4. Tanorexia (Tanning Addiction)
Thank goodness for Donatella Versace. Not for her fashion line, but for her recent images that have deterred many people from falling prey to a tanning addiction. The medical community is concerned about tanning, and advises against the use of tanning beds. “The International Agency for Research on Cancer has raised their warning of tanning beds from “probably carcinogenic to humans” to “carcinogenic to humans” (livescience.com). Yet, tanorexia (or tanning addiction) continues to be a problem, especially among women.
Addicts might feel that they are just getting a healthy glow, but a 2006 study at Wake Forest University study found that the UV rays of tanning beds produce feel-good endorphins in body. So, a disruption in tanning schedules triggers withdrawal symptoms like in cases of alcohol/drug abuse.
3. Sex Addiction
The story doing rounds is that Tiger Woods is being treated at a behavioral health and addiction center in Hattiesburg because he just couldn’t get enough sex. The craving for sexual gratification is as old as human history. But modern dysfunctional families are often blamed for turning a human urge into sexually compulsive behavior, and some feel that easy Internet access has only added to the woes.
The American Psychological Association does not put sex addiction under a disorder that can be diagnosed. But growing numbers of self-help groups and sex recovery centers like Sexual compulsive Anonymous and Sex Addicts Anonymous show a problem that is present and needs medical attention.
2. Internet Addiction
If you have been online for hours at stretch, browsing through the net aimlessly and do not want to shut down your PC, it is probably okay for now. But if this happens to be your daily routine, a disruption in which leaves you irritable, you might be suffering from an Internet Addiction Disorder (IA).
Psychiatrists world over are acknowledging the mood-altering effects of online pornography, gambling, gaming, networking, blogging, etc. In some countries, Internet addiction has become a serious social problem. A South Korean government survey of 2007 found that 30 per cent of its citizens under 18 were in danger of becoming Internet addicts. Here in the U.S., a residential treatment center opened its doors for Internet addicts in 2009. Located near Seattle, Washington, it is called ReStart and offers a 45-day program for recovery.
1. Plastic Surgery Addiction
When God gives you lemons, make lemonades. This is past tense. Now, when God gives you lemons, you can turn them into anything of any dimension.

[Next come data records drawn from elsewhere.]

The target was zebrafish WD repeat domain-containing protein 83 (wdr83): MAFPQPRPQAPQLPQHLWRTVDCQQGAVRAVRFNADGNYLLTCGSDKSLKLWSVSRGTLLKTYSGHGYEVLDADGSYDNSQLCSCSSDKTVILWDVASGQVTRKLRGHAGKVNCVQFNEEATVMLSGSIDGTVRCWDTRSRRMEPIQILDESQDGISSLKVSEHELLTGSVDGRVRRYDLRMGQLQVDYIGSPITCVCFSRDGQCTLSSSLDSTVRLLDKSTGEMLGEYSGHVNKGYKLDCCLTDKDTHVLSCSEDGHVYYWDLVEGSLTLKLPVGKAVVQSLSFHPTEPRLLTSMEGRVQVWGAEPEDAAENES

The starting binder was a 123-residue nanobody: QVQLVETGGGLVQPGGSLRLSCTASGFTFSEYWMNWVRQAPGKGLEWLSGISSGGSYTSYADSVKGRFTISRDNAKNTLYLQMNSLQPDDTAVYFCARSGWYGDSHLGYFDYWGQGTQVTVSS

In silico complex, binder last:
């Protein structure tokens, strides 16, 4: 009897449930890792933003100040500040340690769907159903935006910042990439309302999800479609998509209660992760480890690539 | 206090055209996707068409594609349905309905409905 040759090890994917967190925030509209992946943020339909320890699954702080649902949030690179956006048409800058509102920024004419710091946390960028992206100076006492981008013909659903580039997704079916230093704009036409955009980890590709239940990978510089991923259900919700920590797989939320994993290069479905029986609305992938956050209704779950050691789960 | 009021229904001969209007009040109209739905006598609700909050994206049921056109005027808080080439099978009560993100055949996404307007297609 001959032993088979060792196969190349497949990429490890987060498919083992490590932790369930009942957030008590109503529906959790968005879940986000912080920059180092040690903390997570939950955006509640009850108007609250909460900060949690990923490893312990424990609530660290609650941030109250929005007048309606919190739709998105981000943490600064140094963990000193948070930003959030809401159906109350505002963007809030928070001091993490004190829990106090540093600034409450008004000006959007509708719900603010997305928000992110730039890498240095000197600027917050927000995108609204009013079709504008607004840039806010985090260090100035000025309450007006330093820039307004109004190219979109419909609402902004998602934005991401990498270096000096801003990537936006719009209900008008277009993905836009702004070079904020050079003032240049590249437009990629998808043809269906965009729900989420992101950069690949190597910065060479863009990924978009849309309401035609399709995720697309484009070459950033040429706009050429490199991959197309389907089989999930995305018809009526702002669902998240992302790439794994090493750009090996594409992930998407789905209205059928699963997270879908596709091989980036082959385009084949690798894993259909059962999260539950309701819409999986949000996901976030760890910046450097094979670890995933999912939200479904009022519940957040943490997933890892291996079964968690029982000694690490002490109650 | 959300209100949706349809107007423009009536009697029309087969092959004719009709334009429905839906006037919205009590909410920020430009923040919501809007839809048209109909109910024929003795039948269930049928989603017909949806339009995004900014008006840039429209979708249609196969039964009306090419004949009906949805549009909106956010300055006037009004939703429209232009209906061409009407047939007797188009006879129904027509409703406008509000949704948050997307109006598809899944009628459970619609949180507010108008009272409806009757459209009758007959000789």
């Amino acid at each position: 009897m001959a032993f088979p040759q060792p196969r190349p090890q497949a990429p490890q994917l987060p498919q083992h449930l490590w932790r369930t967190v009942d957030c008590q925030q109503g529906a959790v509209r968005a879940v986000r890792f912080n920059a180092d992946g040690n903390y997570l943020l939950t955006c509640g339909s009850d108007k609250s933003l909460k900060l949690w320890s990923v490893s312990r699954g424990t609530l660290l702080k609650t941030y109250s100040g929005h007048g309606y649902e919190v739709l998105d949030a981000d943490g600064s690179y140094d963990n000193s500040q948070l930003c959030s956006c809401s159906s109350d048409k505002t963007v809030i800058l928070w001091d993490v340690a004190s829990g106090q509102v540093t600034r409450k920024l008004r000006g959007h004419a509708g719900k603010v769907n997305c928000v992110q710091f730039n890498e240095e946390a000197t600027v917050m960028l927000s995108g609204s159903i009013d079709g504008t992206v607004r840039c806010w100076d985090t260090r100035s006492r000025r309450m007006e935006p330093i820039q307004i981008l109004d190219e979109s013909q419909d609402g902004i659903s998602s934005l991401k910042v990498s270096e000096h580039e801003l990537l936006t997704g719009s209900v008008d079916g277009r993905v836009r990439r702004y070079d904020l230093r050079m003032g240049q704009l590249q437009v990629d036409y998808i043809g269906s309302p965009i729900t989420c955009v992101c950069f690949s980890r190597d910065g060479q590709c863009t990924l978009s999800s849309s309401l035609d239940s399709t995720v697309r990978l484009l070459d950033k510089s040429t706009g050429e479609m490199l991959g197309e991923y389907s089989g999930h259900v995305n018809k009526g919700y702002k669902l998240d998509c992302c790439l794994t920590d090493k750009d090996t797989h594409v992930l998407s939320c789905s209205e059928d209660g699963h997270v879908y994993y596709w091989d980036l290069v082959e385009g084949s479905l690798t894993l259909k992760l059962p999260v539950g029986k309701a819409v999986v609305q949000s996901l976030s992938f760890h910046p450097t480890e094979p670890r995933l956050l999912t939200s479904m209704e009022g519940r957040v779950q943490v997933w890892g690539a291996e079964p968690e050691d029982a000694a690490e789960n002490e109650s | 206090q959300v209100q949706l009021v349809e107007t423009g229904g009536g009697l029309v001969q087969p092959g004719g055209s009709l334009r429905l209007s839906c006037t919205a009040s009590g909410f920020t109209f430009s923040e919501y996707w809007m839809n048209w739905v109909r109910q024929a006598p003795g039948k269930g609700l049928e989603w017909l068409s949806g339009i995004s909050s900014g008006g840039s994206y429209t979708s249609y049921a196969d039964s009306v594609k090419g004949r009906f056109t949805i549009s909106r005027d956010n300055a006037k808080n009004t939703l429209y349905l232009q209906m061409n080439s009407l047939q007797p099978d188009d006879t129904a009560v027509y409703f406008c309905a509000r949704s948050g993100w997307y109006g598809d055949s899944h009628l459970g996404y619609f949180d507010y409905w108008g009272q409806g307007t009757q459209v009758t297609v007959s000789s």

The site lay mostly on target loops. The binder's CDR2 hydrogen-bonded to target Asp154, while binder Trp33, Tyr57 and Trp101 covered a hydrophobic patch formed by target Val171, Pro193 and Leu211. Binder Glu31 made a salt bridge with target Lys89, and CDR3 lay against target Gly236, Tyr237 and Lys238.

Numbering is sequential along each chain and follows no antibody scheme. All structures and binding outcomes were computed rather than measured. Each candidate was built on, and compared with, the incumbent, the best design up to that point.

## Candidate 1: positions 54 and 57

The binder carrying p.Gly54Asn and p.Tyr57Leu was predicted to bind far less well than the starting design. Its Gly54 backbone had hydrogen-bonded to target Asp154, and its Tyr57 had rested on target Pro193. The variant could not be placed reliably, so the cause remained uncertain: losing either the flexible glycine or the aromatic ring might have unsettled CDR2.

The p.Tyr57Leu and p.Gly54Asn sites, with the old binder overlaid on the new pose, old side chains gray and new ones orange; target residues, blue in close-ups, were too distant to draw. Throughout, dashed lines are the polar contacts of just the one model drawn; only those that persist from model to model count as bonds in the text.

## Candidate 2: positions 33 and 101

Negative body image is driving hordes of people under the surgical knife. A little nip, a bit of a tuck, some enlargement, and a whole lot of alignment…People are doing everything and paying anything to get closer to perfection.
In 2006, the British Association of Aesthetic Plastic Surgeons warned its members about patients with a body dysmorphic disorder or “imagined ugly syndrome”. Aesthetic surgery is an unending journey for these addicts because they are never happy with the results. The organization reported an alarming study that found forty per cent of Botox users admitting to being lured by the attraction of continued treatment.
The image of Jocelyn Wildenstein, an American socialite who has spent millions to get the perfect look, mirrors the horrors of being a plastic surgery addict.